Roy Schestowitz <newsgroups@xxxxxxxxxxxxxxx> espoused:
> ____/ Mark Kent on Tuesday 12 February 2008 06:51 : \____
>
>> Roy Schestowitz <newsgroups@xxxxxxxxxxxxxxx> espoused:
>>> ____/ John Locke on Monday 11 February 2008 21:02 : \____
>>>
>>>> On Mon, 11 Feb 2008 16:43:39 +0000, Mark Kent <mark.kent@xxxxxxxxxxx>
>>>> wrote:
>>>>
>>>>>Roy Schestowitz <newsgroups@xxxxxxxxxxxxxxx> espoused:
>>>>>> Alfresco's Open Source Barometer
>>>>>>
>>>>>> ,----[ Quote ]
>>>>>>| One of the most interesting additions to the survey this year is a
>>>>>>| question about which office suite people use.

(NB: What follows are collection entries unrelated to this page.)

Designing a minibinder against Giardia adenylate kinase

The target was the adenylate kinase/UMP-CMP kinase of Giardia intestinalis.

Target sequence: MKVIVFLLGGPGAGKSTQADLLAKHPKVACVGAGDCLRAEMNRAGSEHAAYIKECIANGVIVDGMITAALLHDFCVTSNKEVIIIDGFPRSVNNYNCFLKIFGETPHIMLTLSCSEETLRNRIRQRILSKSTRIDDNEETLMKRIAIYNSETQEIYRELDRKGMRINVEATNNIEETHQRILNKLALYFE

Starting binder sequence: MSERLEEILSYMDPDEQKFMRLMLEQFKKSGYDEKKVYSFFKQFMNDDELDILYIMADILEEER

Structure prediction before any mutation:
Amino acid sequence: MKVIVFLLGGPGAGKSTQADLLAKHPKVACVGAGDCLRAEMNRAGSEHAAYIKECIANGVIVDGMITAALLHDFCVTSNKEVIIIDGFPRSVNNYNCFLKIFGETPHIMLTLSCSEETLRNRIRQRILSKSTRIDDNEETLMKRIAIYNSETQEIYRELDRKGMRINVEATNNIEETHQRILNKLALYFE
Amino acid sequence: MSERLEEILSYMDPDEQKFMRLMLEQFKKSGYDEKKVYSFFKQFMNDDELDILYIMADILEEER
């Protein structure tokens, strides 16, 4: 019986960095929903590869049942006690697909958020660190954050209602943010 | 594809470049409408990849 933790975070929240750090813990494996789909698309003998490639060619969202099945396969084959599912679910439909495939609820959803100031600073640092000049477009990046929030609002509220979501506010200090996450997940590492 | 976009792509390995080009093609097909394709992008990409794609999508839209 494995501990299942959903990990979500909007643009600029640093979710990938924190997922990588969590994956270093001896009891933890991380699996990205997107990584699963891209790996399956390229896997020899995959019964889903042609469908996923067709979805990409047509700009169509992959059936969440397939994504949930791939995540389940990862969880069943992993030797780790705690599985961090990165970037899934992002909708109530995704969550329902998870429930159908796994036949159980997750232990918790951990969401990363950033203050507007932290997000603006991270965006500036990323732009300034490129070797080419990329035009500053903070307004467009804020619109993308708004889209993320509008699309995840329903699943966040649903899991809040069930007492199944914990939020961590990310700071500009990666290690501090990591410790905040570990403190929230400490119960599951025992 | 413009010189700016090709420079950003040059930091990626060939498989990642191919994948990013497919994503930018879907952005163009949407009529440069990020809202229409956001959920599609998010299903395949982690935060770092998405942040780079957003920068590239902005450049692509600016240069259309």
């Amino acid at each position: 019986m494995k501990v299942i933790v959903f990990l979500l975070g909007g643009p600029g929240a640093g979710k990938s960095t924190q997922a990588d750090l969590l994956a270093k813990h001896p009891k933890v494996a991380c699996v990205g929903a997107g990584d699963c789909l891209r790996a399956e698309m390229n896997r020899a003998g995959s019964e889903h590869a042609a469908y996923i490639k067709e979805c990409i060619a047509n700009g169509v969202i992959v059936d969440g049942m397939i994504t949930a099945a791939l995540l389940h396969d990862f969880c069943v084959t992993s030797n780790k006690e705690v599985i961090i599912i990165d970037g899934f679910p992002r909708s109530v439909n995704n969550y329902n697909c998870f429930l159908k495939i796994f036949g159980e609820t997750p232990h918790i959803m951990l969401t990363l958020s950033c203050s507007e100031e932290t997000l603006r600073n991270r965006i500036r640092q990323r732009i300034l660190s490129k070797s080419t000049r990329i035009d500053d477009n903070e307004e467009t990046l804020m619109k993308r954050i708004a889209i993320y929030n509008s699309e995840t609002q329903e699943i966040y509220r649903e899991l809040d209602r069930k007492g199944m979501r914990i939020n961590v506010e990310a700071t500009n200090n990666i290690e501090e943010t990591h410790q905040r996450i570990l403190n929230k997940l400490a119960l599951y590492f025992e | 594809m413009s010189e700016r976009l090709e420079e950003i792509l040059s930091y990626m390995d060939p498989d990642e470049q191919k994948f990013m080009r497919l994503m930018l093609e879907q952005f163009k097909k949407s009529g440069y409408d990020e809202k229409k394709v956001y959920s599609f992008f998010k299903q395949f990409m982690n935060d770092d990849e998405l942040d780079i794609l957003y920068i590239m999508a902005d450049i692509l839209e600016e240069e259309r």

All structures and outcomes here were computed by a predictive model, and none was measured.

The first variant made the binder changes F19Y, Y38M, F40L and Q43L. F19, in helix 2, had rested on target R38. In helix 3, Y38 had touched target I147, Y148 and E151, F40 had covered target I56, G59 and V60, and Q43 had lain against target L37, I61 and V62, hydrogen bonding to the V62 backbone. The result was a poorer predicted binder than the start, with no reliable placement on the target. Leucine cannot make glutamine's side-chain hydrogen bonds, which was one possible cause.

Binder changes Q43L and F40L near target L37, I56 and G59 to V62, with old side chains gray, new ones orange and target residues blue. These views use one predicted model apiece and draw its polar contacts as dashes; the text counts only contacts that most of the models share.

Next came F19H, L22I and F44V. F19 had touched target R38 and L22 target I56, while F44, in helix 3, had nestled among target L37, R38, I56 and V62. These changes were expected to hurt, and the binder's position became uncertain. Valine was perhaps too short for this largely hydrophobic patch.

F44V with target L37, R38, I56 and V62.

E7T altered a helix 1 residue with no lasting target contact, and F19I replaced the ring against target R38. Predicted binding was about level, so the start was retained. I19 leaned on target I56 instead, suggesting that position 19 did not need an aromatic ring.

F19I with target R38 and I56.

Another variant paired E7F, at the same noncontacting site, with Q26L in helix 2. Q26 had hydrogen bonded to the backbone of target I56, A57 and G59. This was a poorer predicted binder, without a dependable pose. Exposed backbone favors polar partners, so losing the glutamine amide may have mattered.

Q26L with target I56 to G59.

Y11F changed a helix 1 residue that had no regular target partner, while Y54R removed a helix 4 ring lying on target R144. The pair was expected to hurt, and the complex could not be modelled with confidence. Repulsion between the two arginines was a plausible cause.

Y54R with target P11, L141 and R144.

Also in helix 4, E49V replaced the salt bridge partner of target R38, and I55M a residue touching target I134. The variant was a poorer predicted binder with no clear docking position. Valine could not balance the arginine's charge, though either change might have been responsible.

Overall, OpenOffice.org
>>>>>>| chalks up a very respectable 24% to Microsoft Office's 66%. This is a
>>>>>>| much higher penetration than I would have guessed for open source on the
>>>>>>| desktop, and suggests that among those adopting open source programs
>>>>>>| OpenOffice.org is doing really well ? pretty much at the Firefox level
>>>>>>| of success.
>>>>>> `----
>>>>>>
>>>>>>
>>>
> http://www.computerworlduk.com/community/blogs/index.cfm?entryid=475&blogid=14
>>>>>>
>>>>>> Last year it was 20% of The Register's reader who said they were using
>>>>>> OpenOffice.org.
>>>>>
>>>>>Interesting... the only interesting metric of foss usage is foss usage.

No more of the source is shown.